Madhubala: Her Life, Her Films
- Cover of the 1997 edition
- Author: Khatija Akbar
- Language: English
- Subject: Madhubala
- Genre: Biography
- Published: 1997
- Publisher: UBS Publishers' Distributors
- Publication place: India
- Media type: Print
- Pages: 228
- ISBN: 978-81-747615-3-8
- OCLC: 36806901

= Madhubala: Her Life, Her Films =

1997 book by Khatija Akbar

Madhubala: Her Life, Her Films is a 1997 biographical book written by Khatija Akbar, chronicling the life and career of the Indian actress Madhubala. It describes her 1933 birth in Delhi, her 22-year-long film career, her marriage to playback singer Kishore Kumar, and her death in 1969. Originally published by UBS Publishers' Distributors, the book was re-published by Hay House on 1 April 2011 under the title of I Want to Live': The Story of Madhubala.

== Summary and release ==
It was written by Khatija Akbar and published by UBS Publishers' Distributors in 1997. Opening with the author's foreword thanking those who helped her in writing the book, Madhubala: Her Life, Her Films is a biographical book describing Madhubala's birth in Delhi in 1933, her 22-year-long successful film career, her affairs and marriage to the playback singer Kishore Kumar, and her death in 1969 by ventricular septal defect.
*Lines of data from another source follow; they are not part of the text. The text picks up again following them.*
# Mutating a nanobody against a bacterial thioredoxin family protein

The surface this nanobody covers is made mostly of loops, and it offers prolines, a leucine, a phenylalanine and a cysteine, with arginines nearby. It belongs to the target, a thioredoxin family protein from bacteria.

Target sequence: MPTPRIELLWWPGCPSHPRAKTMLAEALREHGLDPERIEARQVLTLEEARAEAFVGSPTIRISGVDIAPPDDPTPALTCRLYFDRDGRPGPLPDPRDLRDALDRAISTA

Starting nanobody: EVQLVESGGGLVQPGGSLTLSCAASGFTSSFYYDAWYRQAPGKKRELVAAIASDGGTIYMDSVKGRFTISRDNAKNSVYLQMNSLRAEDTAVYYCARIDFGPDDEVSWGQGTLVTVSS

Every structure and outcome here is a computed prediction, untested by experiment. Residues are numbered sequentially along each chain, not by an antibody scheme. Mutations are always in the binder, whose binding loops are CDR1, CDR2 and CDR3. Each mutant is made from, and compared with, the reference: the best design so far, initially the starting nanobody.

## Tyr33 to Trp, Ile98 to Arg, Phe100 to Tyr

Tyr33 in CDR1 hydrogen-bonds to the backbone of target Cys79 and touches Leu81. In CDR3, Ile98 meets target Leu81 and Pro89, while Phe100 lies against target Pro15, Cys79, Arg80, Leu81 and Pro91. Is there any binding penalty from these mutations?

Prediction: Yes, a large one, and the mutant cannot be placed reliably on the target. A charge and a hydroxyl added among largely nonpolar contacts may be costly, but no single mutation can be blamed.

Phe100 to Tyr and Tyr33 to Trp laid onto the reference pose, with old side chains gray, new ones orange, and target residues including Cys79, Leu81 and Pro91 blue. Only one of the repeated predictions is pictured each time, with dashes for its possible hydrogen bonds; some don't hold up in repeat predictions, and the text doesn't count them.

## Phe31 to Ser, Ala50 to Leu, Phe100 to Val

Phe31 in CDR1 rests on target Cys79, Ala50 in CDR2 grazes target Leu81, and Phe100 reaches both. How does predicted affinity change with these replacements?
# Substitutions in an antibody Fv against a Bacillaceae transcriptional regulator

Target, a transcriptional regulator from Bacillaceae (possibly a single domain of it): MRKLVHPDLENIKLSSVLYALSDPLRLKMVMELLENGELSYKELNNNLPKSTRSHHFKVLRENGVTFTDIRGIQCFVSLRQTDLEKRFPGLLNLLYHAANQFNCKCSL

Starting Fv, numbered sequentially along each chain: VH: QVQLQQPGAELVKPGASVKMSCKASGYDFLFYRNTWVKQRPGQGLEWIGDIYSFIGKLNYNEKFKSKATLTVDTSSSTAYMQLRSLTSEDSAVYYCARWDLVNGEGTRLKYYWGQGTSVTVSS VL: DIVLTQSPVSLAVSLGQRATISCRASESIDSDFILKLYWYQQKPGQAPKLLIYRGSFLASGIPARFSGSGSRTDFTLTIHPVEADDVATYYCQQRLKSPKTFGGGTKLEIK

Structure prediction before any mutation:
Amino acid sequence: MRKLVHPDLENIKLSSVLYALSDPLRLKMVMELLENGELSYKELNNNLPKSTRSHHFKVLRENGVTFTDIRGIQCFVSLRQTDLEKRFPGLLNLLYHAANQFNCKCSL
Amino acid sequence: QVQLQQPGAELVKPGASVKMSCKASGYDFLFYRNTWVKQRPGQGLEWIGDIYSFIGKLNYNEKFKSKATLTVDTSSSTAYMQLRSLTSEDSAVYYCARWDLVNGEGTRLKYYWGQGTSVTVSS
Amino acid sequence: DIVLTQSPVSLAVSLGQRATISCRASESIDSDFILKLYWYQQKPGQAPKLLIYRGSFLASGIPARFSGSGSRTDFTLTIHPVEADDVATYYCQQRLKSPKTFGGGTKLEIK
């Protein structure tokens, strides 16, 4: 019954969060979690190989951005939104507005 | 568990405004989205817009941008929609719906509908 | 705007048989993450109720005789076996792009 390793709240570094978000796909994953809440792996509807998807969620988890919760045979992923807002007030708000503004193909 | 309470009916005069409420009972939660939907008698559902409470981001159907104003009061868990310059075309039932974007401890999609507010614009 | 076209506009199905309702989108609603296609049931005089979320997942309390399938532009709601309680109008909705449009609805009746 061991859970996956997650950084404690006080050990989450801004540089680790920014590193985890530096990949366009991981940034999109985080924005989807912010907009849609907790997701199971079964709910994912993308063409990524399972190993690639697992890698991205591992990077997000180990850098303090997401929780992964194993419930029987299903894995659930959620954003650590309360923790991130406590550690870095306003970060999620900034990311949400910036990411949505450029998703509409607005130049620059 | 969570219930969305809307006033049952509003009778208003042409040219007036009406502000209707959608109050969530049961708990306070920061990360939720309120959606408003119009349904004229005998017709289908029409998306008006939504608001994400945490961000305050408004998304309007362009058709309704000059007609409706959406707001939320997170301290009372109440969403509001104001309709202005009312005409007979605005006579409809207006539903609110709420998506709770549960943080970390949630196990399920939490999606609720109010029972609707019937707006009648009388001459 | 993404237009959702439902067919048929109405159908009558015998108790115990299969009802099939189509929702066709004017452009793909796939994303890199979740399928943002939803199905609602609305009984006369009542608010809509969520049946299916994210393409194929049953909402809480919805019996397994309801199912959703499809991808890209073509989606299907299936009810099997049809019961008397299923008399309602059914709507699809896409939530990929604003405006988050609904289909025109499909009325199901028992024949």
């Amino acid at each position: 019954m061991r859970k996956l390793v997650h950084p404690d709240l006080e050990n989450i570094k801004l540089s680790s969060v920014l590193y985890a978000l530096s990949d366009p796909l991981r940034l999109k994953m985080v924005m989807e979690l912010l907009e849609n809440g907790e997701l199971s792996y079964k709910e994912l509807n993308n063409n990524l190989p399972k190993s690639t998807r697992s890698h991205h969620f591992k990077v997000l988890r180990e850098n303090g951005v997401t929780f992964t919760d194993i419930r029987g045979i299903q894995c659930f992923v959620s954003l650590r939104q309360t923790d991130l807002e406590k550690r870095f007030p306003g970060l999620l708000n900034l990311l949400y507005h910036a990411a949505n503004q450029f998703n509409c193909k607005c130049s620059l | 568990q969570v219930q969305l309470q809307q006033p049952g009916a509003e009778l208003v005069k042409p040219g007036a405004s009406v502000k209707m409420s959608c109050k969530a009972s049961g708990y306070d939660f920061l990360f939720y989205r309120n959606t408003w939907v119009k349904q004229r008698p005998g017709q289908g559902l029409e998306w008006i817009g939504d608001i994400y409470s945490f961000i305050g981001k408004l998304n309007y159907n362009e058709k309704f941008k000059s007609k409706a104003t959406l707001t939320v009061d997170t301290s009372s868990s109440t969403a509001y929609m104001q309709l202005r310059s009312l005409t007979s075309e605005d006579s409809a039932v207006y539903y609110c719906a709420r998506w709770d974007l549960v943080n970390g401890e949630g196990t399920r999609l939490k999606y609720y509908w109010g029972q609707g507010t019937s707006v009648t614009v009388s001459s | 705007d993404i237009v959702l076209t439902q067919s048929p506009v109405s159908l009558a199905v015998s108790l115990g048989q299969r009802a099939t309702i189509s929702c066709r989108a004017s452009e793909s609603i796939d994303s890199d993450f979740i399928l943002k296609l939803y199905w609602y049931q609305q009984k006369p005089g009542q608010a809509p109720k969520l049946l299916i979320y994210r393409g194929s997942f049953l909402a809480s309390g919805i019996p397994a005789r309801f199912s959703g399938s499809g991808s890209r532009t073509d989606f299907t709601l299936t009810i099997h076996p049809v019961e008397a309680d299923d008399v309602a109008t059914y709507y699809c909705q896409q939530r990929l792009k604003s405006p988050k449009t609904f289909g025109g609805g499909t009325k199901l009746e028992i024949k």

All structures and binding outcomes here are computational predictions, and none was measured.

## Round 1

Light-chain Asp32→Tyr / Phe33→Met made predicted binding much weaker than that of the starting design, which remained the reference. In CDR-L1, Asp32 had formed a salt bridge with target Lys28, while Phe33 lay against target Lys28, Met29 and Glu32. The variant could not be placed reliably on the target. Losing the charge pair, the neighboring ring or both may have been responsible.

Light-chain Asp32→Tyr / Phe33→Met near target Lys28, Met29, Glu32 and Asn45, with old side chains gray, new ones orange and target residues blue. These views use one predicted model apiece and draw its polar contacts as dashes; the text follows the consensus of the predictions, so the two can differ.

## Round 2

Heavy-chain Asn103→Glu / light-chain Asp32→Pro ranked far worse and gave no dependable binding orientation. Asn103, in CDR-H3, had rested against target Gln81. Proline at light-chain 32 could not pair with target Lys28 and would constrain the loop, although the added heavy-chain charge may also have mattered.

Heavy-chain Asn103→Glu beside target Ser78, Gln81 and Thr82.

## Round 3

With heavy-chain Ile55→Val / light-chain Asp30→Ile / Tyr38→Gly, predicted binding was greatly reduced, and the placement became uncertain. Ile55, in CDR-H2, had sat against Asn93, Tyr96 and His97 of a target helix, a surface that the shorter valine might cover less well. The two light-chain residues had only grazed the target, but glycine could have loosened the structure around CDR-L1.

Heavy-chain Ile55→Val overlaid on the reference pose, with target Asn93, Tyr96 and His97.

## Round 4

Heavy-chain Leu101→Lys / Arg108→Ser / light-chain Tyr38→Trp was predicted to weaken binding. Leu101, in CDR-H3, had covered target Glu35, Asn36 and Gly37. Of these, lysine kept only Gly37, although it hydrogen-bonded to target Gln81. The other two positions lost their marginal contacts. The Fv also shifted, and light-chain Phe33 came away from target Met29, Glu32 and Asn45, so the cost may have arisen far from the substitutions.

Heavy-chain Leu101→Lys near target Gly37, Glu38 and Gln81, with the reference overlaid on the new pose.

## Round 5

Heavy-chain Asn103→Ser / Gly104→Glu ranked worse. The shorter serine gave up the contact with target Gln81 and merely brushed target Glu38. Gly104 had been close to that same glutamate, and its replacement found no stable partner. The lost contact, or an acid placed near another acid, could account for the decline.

The book also extensively examines the production and release of the epic drama Mughal-e-Azam (1960), which became the highest-grossing film of all-time at that point of time and earned her a Filmfare nomination in Best Actress category.
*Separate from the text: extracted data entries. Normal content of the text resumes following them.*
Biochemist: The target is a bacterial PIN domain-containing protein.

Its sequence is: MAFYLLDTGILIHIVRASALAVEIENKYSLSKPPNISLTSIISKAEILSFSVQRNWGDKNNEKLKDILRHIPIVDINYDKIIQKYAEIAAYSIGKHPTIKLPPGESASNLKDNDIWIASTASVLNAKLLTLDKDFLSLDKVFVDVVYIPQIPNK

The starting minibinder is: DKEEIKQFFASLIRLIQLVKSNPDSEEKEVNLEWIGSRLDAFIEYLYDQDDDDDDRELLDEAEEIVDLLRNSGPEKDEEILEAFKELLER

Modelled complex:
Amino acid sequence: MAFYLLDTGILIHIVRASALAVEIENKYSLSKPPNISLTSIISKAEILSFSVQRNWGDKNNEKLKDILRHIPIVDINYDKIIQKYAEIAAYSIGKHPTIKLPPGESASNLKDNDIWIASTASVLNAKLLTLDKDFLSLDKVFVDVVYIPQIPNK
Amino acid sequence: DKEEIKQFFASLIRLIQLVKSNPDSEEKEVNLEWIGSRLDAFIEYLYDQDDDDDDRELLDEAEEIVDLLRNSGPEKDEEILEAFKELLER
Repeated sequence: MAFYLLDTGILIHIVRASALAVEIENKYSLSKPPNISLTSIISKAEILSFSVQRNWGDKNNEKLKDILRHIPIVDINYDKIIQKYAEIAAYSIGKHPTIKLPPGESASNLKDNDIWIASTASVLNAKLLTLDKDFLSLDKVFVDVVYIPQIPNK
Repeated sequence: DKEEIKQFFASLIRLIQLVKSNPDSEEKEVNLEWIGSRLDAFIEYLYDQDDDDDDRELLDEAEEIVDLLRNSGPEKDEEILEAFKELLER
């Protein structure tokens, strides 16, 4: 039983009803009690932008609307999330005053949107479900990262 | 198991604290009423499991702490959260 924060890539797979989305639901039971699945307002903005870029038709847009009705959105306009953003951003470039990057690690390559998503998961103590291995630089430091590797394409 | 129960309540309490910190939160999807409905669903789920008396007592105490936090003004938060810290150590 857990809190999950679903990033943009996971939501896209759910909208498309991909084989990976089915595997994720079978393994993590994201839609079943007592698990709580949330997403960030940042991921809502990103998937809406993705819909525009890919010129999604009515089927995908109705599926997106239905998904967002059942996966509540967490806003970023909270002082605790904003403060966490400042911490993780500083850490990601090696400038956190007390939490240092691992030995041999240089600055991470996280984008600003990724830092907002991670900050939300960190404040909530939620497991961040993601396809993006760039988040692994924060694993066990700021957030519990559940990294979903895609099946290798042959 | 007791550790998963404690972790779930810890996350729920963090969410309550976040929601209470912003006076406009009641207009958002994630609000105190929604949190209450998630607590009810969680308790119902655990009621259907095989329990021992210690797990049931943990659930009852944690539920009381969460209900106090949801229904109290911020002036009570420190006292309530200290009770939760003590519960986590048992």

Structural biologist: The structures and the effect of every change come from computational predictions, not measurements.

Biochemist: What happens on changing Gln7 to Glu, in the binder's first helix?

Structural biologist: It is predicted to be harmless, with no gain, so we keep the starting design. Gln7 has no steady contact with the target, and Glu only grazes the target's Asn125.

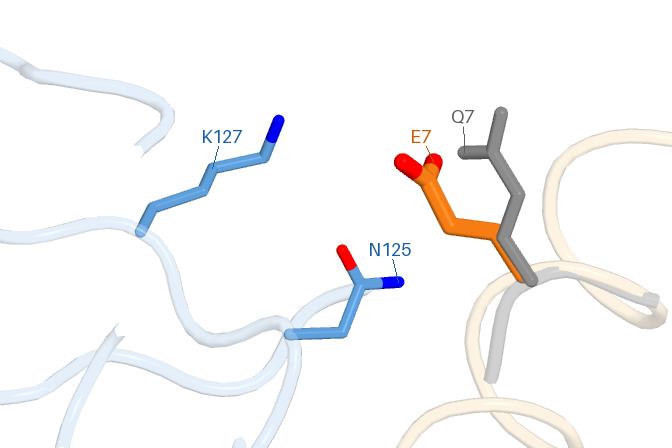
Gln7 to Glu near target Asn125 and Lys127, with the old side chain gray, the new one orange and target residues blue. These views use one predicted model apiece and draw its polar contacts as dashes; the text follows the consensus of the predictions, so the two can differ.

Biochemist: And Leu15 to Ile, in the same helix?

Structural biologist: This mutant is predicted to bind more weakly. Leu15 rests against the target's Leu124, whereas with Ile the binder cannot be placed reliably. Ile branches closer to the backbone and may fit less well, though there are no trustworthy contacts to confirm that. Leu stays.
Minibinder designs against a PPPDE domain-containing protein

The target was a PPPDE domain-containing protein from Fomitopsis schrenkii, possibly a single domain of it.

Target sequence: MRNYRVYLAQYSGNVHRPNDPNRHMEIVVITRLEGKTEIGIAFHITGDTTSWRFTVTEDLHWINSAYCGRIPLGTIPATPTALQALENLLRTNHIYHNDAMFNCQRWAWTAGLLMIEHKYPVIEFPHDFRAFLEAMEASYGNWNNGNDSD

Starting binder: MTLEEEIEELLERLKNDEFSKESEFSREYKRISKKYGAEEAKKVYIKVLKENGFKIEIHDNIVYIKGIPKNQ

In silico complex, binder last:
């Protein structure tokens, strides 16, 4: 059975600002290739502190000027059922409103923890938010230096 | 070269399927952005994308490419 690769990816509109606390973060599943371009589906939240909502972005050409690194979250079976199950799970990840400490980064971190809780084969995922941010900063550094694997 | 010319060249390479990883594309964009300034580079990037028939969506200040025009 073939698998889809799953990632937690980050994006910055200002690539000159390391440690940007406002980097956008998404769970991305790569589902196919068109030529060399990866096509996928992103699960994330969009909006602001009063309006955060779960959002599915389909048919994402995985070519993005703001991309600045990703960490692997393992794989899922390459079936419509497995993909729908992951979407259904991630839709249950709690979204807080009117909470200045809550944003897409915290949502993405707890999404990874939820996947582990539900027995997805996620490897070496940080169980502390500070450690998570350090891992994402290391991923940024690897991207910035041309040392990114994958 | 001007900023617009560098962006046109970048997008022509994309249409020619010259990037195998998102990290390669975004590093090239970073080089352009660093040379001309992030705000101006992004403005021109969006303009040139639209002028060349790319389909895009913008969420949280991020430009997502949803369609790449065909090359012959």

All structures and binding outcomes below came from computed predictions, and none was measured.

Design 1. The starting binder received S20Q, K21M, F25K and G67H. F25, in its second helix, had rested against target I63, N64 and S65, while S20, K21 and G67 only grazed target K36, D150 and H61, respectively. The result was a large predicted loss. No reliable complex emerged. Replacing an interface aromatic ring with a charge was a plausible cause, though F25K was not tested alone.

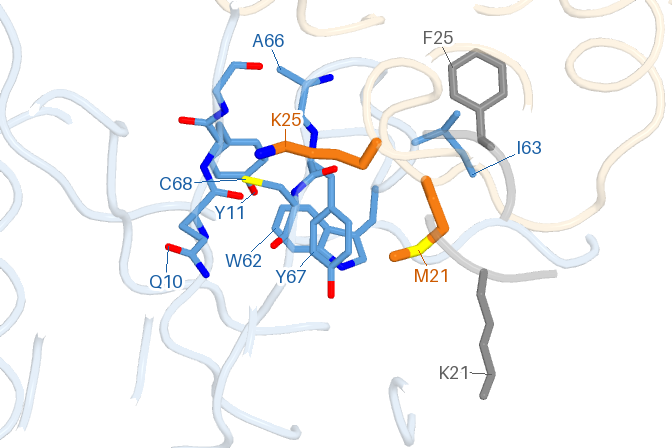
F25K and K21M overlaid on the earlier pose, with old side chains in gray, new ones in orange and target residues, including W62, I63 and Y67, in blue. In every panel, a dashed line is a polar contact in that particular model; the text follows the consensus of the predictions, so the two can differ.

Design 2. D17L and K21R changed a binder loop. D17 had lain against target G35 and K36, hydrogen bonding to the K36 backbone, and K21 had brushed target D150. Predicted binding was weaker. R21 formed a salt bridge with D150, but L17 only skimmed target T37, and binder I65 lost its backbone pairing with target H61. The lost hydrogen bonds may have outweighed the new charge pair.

In 1992, when there was no book about the actress, Akbar decided starting write a book on her as a way of "repaying Madhubala for all the years of enjoyment of watching her films". For her research, Akbar collected the archives of magazines such as Filmindia, Filmfare, Movie Times, Shama, and Screen. In 1994, she went on to meet Dilip Kumar, who was Madhubala's frequent collaborator and ex-lover, with helps from his brother, Ahsan Khan. She said that the book would not be done without any inputs from Kumar, describing the 45-minute rendezvous as an "incomparable experience".
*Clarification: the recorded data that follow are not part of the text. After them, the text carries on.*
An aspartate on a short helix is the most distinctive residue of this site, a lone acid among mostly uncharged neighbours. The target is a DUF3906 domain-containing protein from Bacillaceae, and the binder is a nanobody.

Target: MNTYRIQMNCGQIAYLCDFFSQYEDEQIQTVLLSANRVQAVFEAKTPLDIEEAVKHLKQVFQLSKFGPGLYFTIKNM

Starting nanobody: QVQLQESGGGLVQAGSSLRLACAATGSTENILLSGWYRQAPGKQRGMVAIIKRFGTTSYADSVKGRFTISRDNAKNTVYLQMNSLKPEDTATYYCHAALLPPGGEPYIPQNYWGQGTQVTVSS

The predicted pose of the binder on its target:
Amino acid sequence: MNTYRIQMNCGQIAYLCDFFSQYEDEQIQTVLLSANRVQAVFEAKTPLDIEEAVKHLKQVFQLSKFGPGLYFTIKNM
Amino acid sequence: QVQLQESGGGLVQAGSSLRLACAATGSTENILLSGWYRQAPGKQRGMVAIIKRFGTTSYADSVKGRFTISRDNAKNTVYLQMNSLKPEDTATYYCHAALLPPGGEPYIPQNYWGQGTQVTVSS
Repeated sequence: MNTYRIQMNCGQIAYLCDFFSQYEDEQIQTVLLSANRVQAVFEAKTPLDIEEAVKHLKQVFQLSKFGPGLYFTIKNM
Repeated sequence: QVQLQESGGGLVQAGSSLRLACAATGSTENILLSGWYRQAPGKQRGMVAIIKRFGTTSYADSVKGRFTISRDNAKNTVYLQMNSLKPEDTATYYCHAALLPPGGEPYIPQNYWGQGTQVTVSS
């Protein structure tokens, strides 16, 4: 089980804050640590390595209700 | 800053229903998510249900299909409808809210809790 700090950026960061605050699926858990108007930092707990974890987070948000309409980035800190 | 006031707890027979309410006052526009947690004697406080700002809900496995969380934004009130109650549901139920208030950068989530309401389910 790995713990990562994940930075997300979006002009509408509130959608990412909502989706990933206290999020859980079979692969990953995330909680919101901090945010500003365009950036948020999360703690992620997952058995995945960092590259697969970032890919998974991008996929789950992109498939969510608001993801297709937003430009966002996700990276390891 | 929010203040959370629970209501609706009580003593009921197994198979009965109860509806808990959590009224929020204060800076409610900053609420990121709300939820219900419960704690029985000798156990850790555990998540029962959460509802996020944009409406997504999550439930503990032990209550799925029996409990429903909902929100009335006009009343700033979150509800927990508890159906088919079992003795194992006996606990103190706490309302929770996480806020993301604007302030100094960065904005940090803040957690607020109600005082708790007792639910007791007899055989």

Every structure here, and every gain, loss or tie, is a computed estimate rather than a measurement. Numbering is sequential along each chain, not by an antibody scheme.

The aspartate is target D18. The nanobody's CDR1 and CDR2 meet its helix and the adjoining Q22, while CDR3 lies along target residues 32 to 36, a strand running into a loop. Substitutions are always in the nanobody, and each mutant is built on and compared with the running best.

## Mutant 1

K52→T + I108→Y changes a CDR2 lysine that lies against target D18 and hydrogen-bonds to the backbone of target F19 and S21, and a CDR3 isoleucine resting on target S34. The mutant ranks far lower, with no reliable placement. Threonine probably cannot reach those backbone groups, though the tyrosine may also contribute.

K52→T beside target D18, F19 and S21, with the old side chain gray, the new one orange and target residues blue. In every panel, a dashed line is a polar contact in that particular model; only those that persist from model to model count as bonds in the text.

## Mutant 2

The critical reception was negative, with Iqbal Masud of India Today said: "Khatija Akbar's narrative, written with breathless gushiness, does contain aspects of truth but it does not follow them up. For example, two essential features of the Madhubala persona were her impishness and sensuality." Meanwhile, its second edition, first published on Amazon Kindle on 1 April 2011 and later as a paperback book on 10 October (both under the title I Want to Live': The Story of Madhubala), gained better responses. In The Tribune, Rachna Singh commented, "[It] has all the ingredients of an Indian film—a beautiful heroine, a Prince Charming, an overbearing father who is a spoke in the romantic wheel and a dreaded disease that is the knell of doom for the beautiful heroine ... A book that is a befitting tribute to not only a gorgeous and skilled actress but also a great human being."